(Stored dataset items)
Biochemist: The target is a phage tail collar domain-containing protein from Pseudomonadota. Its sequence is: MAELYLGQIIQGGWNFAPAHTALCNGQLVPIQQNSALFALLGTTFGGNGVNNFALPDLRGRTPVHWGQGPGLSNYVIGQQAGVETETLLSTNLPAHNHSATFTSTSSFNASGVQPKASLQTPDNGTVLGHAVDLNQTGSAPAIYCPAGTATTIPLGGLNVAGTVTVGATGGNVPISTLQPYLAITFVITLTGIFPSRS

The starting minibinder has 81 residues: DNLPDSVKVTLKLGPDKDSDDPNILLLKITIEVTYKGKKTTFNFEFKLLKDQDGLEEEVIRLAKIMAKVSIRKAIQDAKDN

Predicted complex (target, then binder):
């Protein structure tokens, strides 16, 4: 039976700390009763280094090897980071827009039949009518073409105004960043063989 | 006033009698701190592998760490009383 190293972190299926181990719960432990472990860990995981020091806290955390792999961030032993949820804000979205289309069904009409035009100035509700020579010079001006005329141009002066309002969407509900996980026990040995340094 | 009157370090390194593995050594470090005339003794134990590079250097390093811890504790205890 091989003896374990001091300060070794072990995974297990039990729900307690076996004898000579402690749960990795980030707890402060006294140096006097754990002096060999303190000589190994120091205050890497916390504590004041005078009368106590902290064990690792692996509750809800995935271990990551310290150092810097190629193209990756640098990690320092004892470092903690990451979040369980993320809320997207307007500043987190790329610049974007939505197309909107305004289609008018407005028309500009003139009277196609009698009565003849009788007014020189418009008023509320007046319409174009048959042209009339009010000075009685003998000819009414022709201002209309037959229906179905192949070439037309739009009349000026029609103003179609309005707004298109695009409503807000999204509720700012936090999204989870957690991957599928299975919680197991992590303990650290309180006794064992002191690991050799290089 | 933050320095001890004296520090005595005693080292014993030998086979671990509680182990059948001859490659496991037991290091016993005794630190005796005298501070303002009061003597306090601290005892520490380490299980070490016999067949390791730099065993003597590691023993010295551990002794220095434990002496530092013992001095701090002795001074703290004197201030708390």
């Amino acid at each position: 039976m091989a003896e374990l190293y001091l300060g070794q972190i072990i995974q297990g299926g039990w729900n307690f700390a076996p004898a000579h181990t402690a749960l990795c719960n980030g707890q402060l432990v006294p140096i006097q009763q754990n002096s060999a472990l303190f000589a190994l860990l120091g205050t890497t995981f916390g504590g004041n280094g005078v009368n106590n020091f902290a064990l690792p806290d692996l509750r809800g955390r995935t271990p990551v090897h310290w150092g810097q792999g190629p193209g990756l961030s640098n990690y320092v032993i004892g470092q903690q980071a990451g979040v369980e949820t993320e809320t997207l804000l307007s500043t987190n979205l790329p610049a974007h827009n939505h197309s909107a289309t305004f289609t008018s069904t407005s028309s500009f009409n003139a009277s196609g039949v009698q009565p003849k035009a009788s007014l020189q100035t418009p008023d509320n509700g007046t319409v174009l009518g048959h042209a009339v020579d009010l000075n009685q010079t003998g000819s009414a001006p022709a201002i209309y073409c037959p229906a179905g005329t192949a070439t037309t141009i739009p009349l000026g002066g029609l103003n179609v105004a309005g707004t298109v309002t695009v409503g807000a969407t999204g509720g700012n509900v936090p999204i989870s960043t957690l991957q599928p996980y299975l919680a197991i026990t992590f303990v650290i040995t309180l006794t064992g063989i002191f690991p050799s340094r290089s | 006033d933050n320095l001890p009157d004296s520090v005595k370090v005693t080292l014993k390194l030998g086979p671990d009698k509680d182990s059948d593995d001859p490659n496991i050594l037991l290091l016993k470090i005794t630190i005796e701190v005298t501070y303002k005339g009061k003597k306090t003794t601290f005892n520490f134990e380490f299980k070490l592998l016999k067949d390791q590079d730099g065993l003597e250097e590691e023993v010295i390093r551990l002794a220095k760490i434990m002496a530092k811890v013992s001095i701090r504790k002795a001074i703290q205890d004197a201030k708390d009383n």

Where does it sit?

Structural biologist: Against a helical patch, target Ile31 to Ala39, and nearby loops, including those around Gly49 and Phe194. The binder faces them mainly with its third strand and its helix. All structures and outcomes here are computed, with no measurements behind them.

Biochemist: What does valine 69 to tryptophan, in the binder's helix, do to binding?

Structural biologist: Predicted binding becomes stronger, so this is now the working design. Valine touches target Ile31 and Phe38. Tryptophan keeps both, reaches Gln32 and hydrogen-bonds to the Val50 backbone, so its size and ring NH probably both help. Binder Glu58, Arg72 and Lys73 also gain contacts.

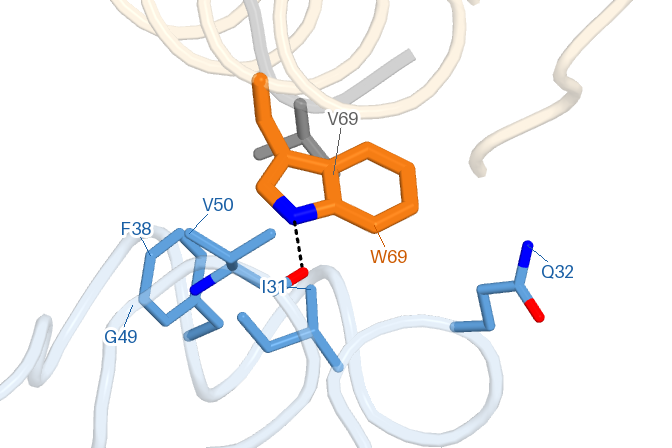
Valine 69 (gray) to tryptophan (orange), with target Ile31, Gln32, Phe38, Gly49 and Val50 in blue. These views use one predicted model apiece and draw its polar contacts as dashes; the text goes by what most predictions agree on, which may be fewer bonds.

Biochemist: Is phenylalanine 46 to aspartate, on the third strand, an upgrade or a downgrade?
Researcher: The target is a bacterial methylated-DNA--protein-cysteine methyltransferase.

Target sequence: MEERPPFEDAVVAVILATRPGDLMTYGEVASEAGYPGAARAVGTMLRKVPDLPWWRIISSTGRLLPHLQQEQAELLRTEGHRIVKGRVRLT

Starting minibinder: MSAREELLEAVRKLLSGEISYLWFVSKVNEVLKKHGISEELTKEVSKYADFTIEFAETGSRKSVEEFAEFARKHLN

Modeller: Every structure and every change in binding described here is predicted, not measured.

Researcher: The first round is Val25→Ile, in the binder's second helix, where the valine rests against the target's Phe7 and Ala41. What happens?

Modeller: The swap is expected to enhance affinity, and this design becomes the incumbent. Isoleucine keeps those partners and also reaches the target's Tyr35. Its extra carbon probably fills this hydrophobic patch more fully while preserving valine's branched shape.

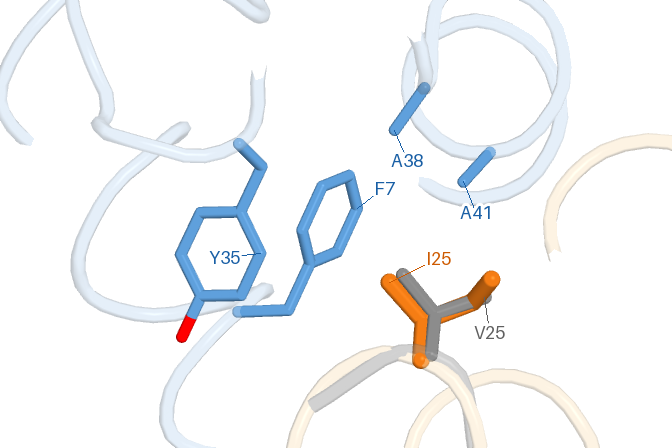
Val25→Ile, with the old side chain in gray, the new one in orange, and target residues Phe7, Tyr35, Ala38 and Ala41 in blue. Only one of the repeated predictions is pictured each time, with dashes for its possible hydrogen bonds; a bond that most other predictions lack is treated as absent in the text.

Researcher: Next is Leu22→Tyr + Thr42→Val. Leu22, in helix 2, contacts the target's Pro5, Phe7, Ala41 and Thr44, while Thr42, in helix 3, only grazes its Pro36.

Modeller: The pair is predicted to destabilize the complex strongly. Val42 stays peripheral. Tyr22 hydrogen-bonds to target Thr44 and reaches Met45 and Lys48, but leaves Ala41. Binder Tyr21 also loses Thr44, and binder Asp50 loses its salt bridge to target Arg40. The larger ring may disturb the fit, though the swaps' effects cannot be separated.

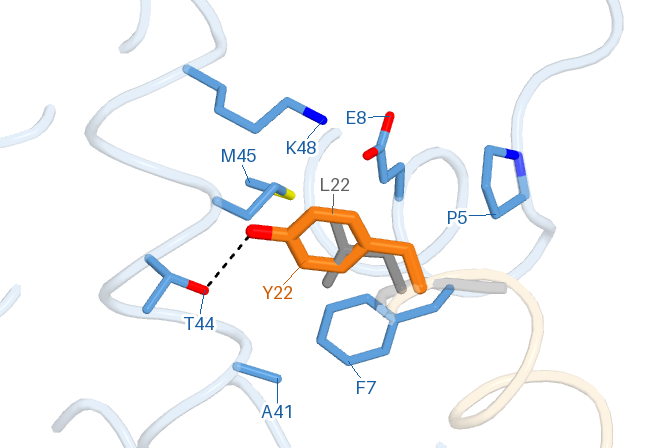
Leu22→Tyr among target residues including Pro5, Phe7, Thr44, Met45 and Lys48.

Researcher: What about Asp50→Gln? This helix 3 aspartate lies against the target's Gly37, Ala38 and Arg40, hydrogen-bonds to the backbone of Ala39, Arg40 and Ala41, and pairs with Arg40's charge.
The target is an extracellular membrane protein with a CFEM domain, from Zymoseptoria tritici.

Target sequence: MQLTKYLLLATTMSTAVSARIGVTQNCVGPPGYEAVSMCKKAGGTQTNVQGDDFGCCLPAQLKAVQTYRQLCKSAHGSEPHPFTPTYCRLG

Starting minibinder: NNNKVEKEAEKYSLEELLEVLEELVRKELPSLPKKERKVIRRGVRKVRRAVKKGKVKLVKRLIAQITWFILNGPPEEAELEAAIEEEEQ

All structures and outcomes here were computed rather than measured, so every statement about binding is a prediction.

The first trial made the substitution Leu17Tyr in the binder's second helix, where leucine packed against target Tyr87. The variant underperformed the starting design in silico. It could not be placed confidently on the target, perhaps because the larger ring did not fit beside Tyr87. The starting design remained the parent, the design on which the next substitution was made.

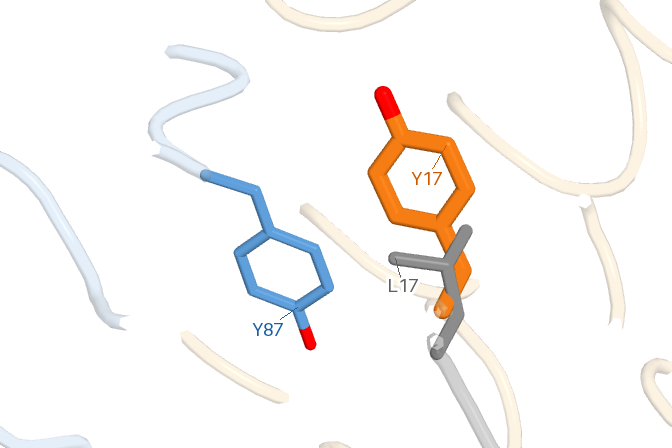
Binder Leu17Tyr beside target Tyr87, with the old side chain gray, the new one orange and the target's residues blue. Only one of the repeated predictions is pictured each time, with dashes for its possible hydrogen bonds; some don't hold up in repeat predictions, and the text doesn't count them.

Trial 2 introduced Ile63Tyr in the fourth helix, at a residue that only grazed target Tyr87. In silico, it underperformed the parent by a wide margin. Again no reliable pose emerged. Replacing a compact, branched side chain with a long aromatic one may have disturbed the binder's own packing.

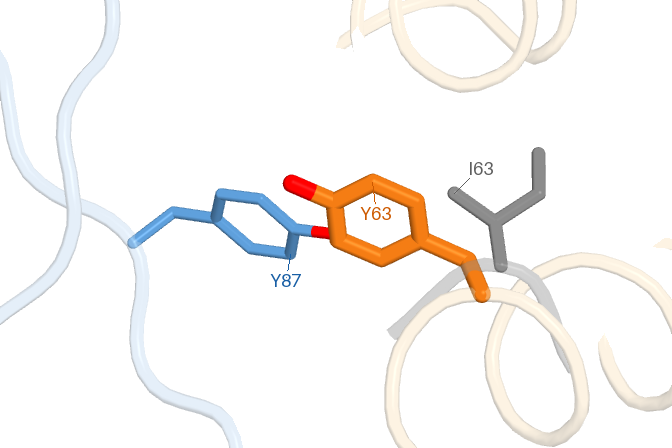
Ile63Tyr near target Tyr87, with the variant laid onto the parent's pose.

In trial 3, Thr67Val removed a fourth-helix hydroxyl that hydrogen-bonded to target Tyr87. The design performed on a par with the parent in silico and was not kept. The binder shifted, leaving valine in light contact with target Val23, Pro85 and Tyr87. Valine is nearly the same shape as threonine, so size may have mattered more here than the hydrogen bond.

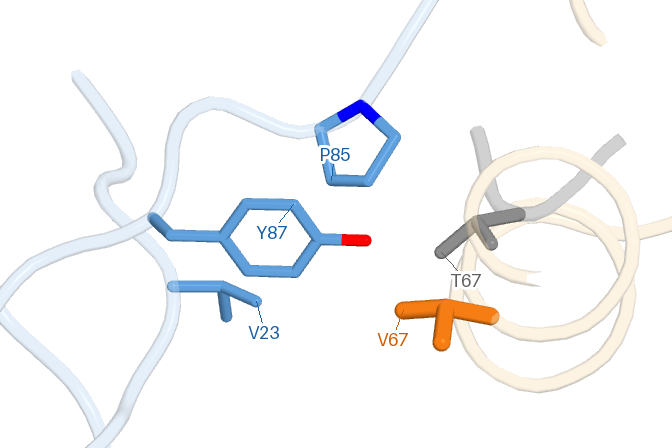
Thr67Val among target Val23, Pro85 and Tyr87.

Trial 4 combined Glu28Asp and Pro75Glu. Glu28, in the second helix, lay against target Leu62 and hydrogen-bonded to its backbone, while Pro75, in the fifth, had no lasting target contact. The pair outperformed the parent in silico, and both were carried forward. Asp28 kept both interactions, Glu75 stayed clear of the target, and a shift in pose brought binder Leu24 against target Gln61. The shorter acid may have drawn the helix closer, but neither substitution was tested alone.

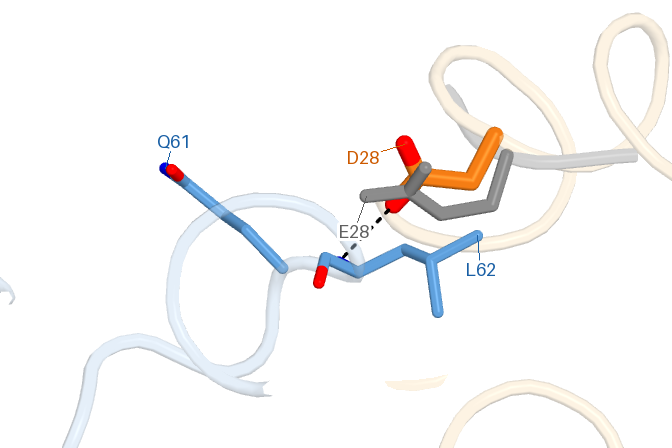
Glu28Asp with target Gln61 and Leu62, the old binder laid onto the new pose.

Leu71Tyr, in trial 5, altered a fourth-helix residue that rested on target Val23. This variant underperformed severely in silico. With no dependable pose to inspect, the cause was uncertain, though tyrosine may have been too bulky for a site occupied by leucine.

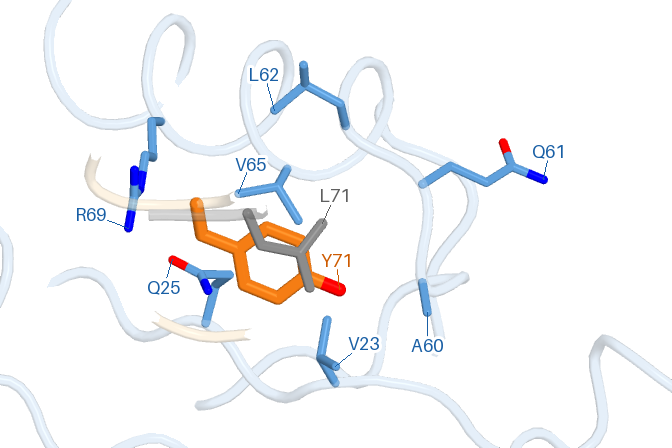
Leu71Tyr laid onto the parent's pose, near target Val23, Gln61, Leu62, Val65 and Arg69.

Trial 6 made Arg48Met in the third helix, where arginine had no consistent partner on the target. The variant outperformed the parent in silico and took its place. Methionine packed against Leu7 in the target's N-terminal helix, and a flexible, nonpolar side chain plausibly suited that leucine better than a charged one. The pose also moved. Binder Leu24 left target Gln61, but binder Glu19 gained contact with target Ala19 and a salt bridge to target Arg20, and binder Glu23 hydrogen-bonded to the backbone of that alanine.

YOUR OBJECTIVE -
Copy every line of the data above, beginning with the first and ending with the line that contains "Predicted complex (target, then", and give nothing more.

EXERCISE OUTPUT -
Biochemist: The target is a phage tail collar domain-containing protein from Pseudomonadota. Its sequence is: MAELYLGQIIQGGWNFAPAHTALCNGQLVPIQQNSALFALLGTTFGGNGVNNFALPDLRGRTPVHWGQGPGLSNYVIGQQAGVETETLLSTNLPAHNHSATFTSTSSFNASGVQPKASLQTPDNGTVLGHAVDLNQTGSAPAIYCPAGTATTIPLGGLNVAGTVTVGATGGNVPISTLQPYLAITFVITLTGIFPSRS

The starting minibinder has 81 residues: DNLPDSVKVTLKLGPDKDSDDPNILLLKITIEVTYKGKKTTFNFEFKLLKDQDGLEEEVIRLAKIMAKVSIRKAIQDAKDN

Predicted complex (target, then binder):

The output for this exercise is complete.